Researchers presume that the primary motor cortex, which is responsible for planning movements, plays a key role in building and refining the muscle memories in the striatum as a movement becomes more practiced. But again, how this happens has been unclear.
To investigate how learning a new skill changes the wiring between cortex and striatum, Sheng and colleagues followed mice as they learned to press a lever to get a sip of water. Using two-photon imaging, they tracked thousands of synapses linking specific neurons in the primary motor cortex to the striatum.
“What we found challenges the conventional view,” Ding said.
Researchers had long thought that when a neuron fired, each of its synapses would transmit the same signal to other neurons.
That was not the case.
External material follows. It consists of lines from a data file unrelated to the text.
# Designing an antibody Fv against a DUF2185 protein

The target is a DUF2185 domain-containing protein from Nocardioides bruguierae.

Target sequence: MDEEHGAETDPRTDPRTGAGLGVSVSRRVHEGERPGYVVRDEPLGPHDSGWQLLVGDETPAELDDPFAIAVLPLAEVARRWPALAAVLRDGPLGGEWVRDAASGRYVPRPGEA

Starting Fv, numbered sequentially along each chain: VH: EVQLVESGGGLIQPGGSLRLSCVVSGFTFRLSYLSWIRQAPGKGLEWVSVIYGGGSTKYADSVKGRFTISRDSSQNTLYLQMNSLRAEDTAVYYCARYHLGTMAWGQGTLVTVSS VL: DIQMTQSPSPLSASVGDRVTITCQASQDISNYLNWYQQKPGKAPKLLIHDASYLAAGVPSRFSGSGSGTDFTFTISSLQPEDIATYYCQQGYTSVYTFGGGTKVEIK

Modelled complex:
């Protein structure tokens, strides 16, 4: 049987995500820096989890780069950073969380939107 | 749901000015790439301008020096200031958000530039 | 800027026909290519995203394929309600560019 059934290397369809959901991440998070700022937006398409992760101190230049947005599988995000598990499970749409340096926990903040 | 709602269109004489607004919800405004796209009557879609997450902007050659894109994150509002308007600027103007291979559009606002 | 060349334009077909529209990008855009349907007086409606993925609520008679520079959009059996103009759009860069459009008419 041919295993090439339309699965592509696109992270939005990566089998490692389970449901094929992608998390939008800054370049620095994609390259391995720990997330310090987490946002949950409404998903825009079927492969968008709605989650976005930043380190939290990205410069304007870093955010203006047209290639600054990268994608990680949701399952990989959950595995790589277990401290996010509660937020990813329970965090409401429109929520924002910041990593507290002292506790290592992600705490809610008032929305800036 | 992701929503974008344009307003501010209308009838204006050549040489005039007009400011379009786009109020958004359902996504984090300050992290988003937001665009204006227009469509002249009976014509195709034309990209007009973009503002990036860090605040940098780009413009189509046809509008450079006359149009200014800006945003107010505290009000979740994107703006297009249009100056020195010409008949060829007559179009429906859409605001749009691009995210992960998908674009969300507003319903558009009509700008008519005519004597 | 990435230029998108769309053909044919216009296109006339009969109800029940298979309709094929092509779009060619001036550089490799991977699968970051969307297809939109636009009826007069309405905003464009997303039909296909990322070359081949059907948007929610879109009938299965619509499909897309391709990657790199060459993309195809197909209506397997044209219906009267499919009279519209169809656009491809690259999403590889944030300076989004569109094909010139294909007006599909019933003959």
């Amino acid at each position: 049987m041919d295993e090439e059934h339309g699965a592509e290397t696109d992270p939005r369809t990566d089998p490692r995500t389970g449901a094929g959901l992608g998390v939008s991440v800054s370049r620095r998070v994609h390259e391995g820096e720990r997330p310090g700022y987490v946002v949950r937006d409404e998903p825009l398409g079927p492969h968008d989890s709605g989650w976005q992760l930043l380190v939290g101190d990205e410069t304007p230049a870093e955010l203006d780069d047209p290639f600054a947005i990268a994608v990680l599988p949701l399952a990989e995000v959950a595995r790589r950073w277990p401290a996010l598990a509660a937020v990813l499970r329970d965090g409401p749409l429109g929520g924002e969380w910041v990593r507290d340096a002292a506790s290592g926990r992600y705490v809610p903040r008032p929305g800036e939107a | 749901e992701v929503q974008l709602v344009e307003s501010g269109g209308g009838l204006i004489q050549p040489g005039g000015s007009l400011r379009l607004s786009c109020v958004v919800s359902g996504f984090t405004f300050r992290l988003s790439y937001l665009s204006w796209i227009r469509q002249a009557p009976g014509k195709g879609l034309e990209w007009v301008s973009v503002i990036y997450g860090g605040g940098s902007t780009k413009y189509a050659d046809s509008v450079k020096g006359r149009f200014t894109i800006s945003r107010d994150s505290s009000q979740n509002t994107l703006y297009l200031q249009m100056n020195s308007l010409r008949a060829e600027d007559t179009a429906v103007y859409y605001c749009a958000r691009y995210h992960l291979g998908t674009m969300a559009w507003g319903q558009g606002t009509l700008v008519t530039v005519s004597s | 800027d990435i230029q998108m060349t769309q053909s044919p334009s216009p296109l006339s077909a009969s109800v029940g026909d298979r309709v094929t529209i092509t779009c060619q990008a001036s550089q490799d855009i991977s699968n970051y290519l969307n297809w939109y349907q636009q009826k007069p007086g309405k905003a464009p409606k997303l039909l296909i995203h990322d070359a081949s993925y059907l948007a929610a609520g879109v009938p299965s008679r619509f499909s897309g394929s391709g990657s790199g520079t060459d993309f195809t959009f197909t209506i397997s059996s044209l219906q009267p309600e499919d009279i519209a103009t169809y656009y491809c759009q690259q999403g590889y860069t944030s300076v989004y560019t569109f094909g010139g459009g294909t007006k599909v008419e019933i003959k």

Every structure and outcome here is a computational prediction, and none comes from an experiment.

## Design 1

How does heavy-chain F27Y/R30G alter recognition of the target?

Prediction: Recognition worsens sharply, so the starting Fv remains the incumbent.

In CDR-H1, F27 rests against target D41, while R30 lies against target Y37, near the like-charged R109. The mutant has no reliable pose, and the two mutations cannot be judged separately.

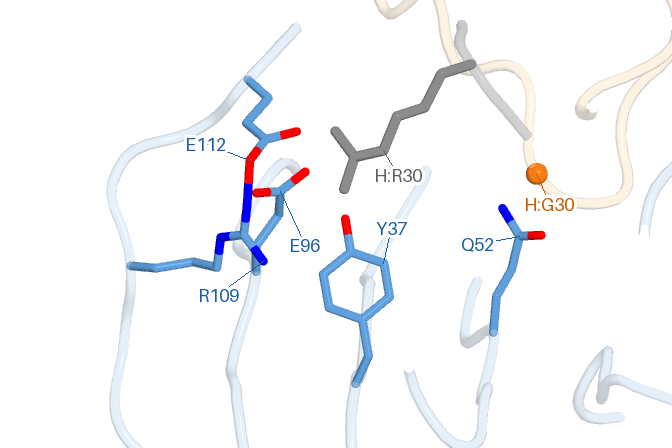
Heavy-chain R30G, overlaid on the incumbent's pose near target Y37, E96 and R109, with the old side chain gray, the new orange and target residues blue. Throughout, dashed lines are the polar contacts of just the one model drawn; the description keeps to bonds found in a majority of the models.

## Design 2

When mice were first learning the lever-pressing task, synapses sent mixed signals: When a motor cortex neuron fired, some of its synapses in the striatum passed the signal along, some didn’t, and the pattern would change from one lever press to the next.
But as with the ensembles encoding movements, the set of synapses connecting each motor cortex neuron to the striatum started out large and uncoordinated, but grew smaller, more efficient, and more coordinated over time.
Ding and colleagues say their data reveal in new detail how the brain reorganizes itself—even at the level of axons—to more efficiently encode and drive movements. As mice figure out how to press a level or run on a wheel, their brains are refining top to bottom the circuits that make those movements possible.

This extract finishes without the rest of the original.